The ability of systems to effectively, efficiently and properly exchange information via electronic submission of testing, results and patients care notes is highly important and key to the overall success of change in healthcare today.  In this Interoperability Pilot, along with two other studies, Topline Healthcare and their partners have shown that better communication leads to better outcomes of care.  And, as proven in many studies, better communication between providers leads to better care of patients.

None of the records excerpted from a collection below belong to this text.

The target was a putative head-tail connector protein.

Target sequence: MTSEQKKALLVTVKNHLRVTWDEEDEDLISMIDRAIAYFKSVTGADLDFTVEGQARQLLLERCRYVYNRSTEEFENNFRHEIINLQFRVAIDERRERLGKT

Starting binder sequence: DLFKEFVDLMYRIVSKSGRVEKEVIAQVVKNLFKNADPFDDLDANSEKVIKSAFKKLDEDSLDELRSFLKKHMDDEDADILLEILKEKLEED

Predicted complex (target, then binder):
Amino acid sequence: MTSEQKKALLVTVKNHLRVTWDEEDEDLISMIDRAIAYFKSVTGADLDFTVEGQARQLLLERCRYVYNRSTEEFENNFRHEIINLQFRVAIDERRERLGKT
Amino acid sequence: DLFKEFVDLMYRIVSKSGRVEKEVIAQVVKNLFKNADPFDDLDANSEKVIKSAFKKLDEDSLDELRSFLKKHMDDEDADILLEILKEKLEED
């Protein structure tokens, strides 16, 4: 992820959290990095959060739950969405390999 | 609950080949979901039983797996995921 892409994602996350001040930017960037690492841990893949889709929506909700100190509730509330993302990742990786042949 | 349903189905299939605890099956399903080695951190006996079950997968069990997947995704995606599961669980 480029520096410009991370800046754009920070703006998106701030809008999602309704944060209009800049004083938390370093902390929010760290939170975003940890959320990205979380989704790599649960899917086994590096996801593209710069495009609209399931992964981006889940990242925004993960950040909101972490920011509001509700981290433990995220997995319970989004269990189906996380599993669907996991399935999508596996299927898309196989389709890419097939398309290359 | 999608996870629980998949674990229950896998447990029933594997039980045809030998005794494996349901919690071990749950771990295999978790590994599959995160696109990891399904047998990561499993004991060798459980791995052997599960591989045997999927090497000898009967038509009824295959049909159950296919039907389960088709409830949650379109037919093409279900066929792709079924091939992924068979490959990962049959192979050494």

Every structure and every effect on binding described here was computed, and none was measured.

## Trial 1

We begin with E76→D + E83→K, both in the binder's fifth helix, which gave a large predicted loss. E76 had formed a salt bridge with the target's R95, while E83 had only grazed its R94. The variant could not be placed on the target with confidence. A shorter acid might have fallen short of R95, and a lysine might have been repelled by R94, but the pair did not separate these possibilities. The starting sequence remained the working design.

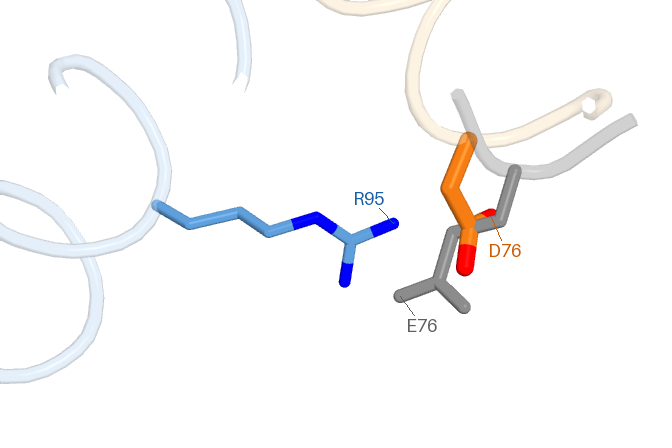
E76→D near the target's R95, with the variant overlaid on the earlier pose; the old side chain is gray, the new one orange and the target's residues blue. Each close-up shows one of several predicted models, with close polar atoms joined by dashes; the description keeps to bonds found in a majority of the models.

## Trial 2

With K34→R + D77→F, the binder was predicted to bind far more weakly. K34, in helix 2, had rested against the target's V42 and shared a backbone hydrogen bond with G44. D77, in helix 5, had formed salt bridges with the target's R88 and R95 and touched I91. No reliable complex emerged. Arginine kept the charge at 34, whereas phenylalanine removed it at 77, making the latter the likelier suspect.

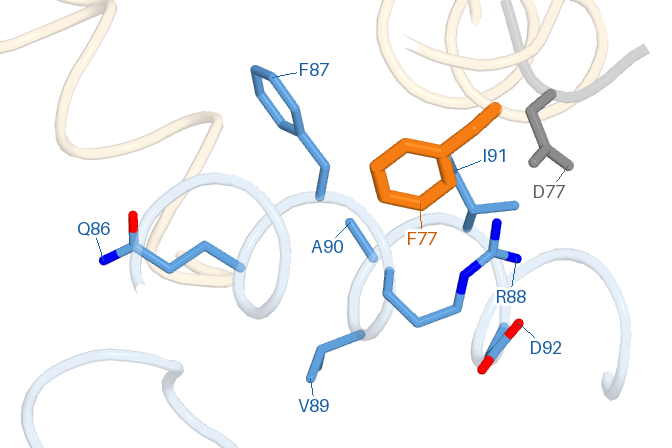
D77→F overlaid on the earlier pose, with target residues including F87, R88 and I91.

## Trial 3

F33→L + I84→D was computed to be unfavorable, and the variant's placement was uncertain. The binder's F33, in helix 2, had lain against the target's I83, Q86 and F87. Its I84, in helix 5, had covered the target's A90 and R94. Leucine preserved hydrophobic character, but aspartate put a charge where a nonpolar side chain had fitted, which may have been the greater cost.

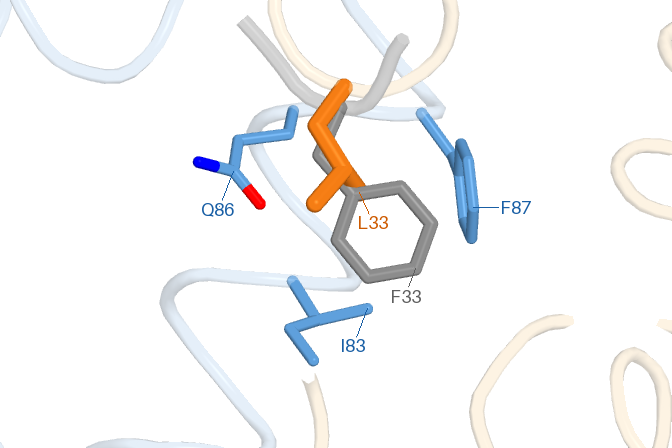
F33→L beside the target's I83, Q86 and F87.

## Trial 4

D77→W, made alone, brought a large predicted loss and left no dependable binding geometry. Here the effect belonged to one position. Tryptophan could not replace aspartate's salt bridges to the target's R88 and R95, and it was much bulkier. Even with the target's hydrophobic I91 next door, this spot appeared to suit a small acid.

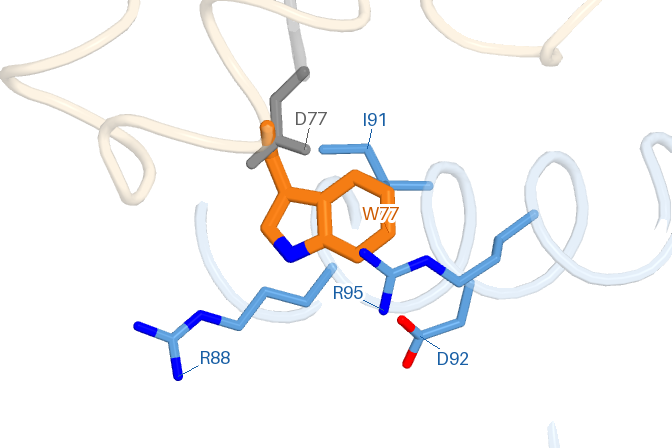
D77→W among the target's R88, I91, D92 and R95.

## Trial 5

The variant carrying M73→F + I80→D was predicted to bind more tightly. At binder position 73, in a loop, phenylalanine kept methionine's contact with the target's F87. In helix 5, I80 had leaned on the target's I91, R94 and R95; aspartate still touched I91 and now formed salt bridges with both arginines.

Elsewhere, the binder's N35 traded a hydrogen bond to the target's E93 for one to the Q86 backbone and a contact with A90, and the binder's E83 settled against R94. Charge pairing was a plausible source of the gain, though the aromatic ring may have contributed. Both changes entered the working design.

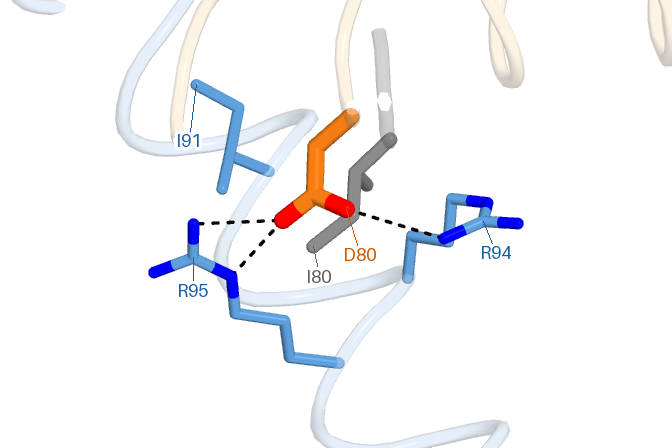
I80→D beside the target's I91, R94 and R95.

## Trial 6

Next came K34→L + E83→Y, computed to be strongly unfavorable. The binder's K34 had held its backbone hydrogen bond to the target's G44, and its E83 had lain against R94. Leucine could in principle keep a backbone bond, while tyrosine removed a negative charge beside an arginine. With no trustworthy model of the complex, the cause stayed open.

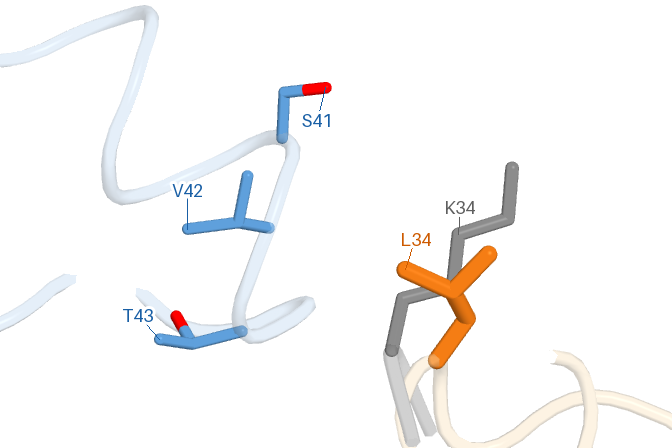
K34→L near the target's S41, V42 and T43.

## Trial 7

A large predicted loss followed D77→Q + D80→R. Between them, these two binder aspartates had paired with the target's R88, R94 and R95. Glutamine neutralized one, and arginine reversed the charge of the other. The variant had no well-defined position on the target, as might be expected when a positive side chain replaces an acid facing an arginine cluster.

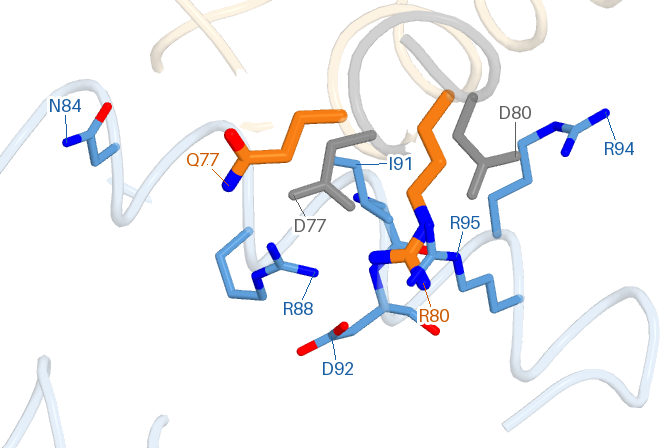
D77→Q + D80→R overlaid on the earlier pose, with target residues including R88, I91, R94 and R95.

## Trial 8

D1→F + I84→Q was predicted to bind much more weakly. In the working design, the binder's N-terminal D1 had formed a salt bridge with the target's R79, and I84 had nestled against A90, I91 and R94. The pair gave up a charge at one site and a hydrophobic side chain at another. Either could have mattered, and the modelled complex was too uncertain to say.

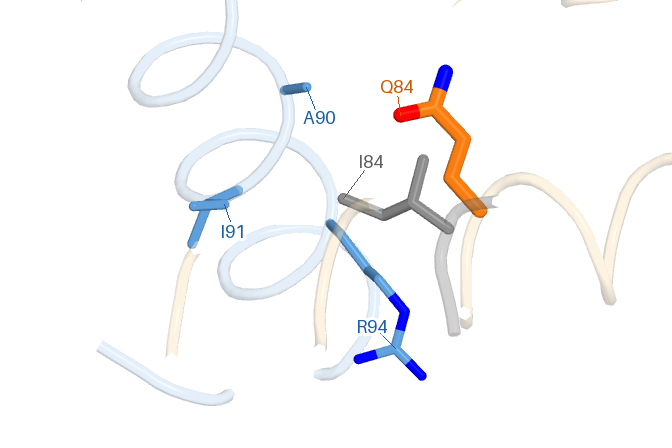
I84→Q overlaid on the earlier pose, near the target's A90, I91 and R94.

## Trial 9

Healthcare is ever changing and we believe that with the work being done on the EMDI project, CMS is making great strides in improving outcomes.  It is often against conventional wisdom to increase services upfront, however we found that if we look at the outcomes, we can prove that that is exactly what we need to do.  It may cost more to go electronic and to offer more care upfront, yet with these two increased services, we found that the overall cost of long-term care was drastically decreased.

Topline Healthcare, CCG and Harwood Labs conducted this study with the intention of effecting change in our healthcare system for the better.  Our goal was to prove that even in the health crisis of opioid addiction, if we focus on the illness and not the crisis, then together we can greatly improve the quality care of human beings and their lives.